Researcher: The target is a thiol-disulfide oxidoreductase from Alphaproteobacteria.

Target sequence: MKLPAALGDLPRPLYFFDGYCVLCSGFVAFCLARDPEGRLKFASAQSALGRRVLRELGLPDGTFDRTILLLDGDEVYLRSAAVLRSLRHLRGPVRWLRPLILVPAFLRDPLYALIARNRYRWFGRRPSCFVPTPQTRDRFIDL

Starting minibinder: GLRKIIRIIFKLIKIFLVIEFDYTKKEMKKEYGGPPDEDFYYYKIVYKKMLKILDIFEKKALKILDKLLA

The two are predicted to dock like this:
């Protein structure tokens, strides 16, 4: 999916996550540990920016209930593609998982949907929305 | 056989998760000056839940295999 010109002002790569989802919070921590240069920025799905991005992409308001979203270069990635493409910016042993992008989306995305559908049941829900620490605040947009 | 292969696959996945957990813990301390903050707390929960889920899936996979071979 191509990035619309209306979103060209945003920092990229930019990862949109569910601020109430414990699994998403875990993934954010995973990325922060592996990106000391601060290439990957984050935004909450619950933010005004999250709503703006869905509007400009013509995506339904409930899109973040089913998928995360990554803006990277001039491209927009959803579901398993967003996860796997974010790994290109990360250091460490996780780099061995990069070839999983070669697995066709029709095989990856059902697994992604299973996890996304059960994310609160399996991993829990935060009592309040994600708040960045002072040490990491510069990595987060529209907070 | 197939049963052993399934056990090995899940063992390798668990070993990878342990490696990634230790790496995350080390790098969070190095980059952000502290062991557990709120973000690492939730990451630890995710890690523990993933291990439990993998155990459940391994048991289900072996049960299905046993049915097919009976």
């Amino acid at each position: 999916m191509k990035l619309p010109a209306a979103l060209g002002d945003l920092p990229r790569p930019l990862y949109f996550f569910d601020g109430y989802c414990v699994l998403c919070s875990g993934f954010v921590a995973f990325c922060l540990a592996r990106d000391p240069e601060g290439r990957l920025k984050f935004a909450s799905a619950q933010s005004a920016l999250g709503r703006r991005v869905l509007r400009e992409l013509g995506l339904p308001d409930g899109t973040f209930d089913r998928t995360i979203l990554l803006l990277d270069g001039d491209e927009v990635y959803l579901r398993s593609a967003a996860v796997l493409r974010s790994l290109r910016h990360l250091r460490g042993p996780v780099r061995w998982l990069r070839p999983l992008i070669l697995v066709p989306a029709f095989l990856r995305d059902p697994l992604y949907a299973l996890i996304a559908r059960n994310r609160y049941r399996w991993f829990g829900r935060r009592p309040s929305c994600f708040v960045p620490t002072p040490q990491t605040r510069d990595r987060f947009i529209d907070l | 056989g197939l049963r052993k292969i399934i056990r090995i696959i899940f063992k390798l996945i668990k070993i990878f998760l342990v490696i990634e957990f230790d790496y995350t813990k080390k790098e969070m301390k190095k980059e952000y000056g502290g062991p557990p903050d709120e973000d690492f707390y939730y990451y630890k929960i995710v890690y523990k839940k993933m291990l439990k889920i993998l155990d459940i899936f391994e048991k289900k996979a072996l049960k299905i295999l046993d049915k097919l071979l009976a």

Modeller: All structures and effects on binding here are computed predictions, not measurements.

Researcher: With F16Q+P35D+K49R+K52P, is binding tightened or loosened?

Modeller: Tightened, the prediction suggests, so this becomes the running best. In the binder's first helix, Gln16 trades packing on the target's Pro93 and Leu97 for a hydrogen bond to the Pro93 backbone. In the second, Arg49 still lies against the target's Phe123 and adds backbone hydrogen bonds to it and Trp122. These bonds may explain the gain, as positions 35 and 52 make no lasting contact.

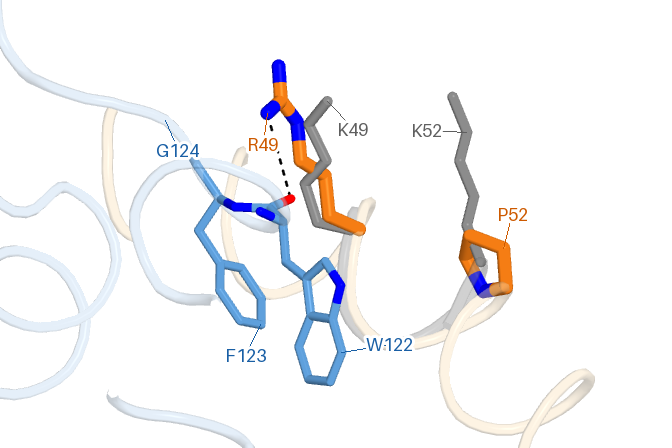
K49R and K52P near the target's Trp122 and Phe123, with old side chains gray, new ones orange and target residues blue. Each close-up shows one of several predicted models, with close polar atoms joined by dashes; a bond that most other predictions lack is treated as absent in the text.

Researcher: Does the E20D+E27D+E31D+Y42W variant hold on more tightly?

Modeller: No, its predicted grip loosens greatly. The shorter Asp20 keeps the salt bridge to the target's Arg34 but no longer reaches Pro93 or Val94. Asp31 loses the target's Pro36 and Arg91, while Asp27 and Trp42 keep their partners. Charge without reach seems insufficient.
•••••
**TASK REQUIREMENTS:** Every line in the data above that contains "Researcher" needs to be copied.

**RESPONSE BOX:**
Researcher: The target is a thiol-disulfide oxidoreductase from Alphaproteobacteria.
Researcher: With F16Q+P35D+K49R+K52P, is binding tightened or loosened?
Researcher: Does the E20D+E27D+E31D+Y42W variant hold on more tightly?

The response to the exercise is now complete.